* [EXERCISE DESCRIPTION] Below are entries. Copy exactly the lines running from the line that holds "(1) The first" to the line that holds "VH L106→V near", with both ends included.

* [Records excerpted from a collection]

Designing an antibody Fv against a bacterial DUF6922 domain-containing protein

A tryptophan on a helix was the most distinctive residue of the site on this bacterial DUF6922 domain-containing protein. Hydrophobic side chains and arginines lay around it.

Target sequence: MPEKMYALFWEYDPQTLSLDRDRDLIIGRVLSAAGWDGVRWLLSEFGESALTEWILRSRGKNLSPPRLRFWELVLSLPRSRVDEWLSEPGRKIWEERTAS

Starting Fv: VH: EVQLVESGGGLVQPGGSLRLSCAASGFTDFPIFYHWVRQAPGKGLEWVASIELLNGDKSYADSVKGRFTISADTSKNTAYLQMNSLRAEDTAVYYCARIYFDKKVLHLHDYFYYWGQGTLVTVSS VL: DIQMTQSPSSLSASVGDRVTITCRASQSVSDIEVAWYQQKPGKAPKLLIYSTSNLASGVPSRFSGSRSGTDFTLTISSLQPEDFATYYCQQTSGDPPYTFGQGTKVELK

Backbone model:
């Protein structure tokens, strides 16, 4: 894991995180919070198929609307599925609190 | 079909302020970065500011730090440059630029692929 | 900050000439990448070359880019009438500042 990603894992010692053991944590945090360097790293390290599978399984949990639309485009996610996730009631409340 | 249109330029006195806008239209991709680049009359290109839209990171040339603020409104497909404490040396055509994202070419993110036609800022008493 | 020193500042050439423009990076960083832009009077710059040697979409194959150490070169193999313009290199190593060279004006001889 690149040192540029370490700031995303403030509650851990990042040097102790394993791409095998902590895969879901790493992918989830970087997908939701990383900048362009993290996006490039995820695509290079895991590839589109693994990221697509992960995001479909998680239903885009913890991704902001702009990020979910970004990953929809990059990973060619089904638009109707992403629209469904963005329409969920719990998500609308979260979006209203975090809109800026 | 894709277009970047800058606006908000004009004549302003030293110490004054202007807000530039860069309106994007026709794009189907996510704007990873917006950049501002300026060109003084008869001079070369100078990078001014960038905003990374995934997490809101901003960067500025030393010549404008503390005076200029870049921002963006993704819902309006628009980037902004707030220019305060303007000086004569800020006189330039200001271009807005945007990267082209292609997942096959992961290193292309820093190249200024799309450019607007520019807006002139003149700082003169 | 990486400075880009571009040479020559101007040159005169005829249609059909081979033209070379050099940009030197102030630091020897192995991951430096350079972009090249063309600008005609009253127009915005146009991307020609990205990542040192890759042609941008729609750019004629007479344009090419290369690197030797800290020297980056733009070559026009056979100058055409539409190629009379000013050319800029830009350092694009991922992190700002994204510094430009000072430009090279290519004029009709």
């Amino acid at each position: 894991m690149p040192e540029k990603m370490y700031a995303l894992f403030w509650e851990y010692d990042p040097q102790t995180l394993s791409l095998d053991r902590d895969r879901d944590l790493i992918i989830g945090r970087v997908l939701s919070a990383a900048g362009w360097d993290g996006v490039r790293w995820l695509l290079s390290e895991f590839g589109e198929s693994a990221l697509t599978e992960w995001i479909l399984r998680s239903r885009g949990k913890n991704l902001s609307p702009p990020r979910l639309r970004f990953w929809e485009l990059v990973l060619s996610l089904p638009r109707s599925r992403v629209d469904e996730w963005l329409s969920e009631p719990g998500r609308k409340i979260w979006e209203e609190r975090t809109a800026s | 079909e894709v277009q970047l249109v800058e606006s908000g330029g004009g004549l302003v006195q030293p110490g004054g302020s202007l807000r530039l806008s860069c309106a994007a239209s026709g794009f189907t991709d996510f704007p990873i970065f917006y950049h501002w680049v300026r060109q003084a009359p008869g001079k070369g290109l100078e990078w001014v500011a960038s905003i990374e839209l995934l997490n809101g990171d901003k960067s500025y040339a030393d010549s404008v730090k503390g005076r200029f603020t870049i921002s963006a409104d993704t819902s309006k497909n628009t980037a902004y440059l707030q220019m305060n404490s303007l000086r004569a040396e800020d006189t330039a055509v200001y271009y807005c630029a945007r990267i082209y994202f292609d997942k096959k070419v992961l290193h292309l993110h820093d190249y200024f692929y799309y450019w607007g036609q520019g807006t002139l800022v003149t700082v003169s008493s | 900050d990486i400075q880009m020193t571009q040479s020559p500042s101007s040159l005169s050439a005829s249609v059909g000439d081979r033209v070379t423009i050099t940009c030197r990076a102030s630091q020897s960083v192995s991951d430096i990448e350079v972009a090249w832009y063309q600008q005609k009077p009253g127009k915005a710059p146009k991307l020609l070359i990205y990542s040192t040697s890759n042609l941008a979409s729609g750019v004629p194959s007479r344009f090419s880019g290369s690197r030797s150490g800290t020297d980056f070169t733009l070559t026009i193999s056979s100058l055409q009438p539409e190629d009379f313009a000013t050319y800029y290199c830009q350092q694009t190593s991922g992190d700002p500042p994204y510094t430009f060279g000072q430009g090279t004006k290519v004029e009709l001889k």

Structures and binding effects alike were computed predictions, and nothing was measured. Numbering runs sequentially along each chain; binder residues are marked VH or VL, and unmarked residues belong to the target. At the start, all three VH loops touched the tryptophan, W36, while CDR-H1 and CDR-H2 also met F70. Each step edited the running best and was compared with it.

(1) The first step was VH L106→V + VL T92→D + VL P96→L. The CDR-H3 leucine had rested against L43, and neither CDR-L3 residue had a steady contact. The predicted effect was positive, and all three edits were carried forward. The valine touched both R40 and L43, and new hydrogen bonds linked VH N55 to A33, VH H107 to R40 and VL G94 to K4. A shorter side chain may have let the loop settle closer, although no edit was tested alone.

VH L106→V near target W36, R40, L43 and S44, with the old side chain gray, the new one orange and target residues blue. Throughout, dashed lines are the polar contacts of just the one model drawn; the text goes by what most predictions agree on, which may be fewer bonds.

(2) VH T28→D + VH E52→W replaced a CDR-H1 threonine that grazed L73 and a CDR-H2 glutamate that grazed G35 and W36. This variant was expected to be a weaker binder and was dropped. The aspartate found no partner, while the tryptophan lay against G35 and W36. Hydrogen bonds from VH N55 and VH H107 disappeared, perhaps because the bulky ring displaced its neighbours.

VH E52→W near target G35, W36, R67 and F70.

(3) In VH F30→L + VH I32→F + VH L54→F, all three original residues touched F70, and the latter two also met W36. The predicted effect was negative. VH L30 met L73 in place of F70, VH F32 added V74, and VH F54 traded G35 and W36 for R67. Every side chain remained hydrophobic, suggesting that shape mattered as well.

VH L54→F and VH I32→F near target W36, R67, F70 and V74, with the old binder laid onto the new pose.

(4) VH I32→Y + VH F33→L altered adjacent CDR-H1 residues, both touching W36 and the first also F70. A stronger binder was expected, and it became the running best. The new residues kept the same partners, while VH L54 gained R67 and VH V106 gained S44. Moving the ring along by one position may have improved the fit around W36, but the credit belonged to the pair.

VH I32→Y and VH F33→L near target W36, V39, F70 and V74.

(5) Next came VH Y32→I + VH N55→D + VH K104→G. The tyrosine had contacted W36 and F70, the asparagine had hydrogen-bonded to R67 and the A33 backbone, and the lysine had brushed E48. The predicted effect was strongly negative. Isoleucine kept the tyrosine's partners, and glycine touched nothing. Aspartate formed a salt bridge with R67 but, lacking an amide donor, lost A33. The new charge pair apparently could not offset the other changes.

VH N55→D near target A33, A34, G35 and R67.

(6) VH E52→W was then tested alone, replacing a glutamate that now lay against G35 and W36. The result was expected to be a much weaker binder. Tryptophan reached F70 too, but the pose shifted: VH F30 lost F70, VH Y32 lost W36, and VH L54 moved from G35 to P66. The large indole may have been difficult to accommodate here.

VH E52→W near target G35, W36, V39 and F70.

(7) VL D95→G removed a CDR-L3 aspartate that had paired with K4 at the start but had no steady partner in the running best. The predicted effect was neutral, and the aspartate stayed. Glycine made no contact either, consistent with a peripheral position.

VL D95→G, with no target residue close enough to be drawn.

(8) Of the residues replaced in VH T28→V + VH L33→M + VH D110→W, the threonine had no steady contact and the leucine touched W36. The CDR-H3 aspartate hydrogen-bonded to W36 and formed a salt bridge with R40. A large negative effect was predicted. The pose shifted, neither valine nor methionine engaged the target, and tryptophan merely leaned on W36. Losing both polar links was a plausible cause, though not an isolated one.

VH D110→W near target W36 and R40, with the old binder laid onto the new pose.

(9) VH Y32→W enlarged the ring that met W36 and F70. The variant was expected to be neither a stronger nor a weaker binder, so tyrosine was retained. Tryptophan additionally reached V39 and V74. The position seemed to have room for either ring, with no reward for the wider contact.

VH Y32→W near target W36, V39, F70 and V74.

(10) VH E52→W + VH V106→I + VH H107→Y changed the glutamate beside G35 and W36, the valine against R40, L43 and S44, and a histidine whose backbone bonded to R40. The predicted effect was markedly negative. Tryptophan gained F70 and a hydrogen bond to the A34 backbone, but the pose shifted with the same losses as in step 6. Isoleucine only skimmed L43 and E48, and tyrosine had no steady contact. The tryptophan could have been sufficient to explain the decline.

* [RESPONSE TO THIS EXERCISE]
(1) The first step was VH L106→V + VL T92→D + VL P96→L. The CDR-H3 leucine had rested against L43, and neither CDR-L3 residue had a steady contact. The predicted effect was positive, and all three edits were carried forward. The valine touched both R40 and L43, and new hydrogen bonds linked VH N55 to A33, VH H107 to R40 and VL G94 to K4. A shorter side chain may have let the loop settle closer, although no edit was tested alone.

VH L106→V near target W36, R40, L43 and S44, with the old side chain gray, the new one orange and target residues blue. Throughout, dashed lines are the polar contacts of just the one model drawn; the text goes by what most predictions agree on, which may be fewer bonds.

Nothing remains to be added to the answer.